一定是我認錯人了,這麼多年了,認錯人也是情有可原的。
我應該去S大醫科系問一問,程尚藝畢業之後去哪工作了,然後去找她,親人相見,大吃大喝一場,然後,生活在一起直到她結婚為止,而不是呆在這勞什子的鬼地方!看著一個連廁所都要別人幫忙上的廢物!
而在我轉身的當口,卻飄飄悠悠傳來一句,「尚恩……別走。」
我還沒反應過來,隨之而來的卻是一聲驚呼,我回過頭看著護工捧著的那隻腳,腳趾尖流出血來。
「對不起,對不起。

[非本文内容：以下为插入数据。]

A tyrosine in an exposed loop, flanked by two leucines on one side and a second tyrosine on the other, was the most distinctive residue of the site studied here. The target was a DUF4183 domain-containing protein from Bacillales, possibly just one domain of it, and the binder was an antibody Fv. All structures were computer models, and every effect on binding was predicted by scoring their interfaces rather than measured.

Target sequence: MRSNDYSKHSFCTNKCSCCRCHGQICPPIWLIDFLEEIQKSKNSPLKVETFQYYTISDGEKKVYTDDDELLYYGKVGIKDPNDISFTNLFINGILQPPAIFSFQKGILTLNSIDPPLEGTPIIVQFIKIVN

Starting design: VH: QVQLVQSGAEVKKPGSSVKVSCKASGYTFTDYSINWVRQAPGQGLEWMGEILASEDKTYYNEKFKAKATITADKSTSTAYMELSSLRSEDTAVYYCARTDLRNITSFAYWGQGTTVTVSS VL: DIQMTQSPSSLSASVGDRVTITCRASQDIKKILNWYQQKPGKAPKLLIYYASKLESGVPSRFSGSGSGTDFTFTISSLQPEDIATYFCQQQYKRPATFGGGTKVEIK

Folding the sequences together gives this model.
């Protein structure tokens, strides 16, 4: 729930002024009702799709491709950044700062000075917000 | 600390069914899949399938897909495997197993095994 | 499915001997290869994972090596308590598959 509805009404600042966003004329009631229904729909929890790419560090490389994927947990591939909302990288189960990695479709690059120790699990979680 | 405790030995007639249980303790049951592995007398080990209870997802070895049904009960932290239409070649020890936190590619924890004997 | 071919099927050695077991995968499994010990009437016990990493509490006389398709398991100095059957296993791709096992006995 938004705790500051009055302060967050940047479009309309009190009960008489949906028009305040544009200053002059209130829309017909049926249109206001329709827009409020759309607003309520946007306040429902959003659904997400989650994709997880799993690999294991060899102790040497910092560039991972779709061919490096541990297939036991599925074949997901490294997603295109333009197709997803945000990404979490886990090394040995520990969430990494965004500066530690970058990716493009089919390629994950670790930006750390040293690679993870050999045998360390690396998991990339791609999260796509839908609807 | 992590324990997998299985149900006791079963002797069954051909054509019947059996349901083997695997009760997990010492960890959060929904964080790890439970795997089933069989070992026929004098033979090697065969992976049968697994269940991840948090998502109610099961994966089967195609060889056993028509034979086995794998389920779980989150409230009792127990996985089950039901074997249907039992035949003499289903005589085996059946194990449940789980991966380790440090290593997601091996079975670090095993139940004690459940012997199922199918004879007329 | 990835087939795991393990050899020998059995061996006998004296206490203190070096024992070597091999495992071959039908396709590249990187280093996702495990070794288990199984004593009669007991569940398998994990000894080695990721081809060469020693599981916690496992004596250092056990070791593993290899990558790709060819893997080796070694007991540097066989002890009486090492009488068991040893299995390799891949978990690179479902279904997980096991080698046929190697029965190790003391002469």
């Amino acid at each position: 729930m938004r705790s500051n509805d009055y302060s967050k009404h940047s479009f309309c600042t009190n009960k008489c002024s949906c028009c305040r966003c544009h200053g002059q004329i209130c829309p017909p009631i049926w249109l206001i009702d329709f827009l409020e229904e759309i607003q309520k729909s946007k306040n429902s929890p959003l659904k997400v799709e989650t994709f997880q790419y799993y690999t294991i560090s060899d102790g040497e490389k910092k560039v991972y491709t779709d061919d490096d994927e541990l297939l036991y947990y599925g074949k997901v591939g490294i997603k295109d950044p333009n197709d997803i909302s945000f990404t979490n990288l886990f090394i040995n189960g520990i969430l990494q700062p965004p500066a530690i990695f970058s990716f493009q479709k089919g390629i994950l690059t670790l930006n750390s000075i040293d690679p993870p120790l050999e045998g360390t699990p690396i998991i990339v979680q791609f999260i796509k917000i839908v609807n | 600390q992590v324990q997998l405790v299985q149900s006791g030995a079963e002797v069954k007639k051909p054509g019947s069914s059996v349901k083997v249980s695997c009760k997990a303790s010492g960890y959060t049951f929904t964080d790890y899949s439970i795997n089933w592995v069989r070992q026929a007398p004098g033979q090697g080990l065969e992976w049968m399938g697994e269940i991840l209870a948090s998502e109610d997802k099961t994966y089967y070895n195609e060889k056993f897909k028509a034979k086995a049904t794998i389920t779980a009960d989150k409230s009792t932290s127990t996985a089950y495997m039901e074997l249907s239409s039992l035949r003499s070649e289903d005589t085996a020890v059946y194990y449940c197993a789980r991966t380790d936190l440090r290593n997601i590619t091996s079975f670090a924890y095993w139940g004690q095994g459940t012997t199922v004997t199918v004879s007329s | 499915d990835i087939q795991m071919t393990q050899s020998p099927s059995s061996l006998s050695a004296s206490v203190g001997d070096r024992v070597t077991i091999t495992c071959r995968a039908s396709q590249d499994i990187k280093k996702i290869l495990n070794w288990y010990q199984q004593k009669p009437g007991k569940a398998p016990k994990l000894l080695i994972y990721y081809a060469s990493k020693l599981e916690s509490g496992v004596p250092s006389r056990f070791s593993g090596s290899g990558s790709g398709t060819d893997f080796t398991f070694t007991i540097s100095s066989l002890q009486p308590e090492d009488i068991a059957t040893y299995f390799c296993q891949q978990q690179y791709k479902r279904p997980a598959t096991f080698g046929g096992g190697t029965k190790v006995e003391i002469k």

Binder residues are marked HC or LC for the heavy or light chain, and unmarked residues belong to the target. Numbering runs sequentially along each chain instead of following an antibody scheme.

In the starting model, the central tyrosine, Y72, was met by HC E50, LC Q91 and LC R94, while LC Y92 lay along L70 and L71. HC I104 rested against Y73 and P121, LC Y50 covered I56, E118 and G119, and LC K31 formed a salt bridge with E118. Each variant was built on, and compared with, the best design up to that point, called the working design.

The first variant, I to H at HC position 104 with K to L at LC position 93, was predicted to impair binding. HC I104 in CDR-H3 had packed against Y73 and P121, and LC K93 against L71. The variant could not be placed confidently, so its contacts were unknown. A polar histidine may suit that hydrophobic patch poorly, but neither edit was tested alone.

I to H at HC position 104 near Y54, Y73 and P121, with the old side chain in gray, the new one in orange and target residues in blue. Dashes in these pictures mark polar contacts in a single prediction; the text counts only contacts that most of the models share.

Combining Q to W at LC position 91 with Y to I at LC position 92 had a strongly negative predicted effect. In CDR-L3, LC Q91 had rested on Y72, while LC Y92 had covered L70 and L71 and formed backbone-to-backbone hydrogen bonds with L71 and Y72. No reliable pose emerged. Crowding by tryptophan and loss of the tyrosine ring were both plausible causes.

」
那個人手忙腳亂地幫她止血,捧著腳裹在懷裡,又疼惜地在腳背上親了一下。
我再也無法忍受地逃了出去,一路奔出療養院,迎面就是段亦然的秘書,疾步走到我面前。
「程小姐,段總叫我接您……程小姐?」
「您還好吧?臉色怎麼這麼難看哪?」
「段亦然呢。」
我平視著前方道。
「段總在公司開會。」
「送我回去。」
「……好,不過您……」
我錯開她直接往前走去。
◇◇◇◇◇
「那個,程尚恩。」有人在喊我,「你能不能幫我把這個東西帶給你姐姐,今天是她生日,另外,呃,替我祝她生日快樂吧。」
副班長推了推眼鏡,有點緊張到尷尬的樣子。
我把拖把杆子摟在懷裡,在褲子上蹭了蹭洗拖把濺到的水,後拘謹地接過那個禮物盒子,沒脾氣的答應道:「好的。」
沒想到後面突然傳來一陣憤怒的,「喂喂喂喂喂喂!幹什麼呢你們!」我還沒反應過來,整個人已經被扯到了後面,差點被拖把杆子絆一跤,尚藝橫在中間,賊沒風度的嚷嚷著,「被我逮著了吧!啊?」她回頭看了我一眼,「想幹嘛?早戀啊!」
「不是,你……」
「不是我想像的那個樣子是哪個樣子?」
說著她不由分說,眼疾手快地抽出我懷裡的禮物盒子,隨手一丟,在副班旁邊的桌子上滑行了一段,差點沒掉下去,還好副班眼疾手快,彎腰接了個正著。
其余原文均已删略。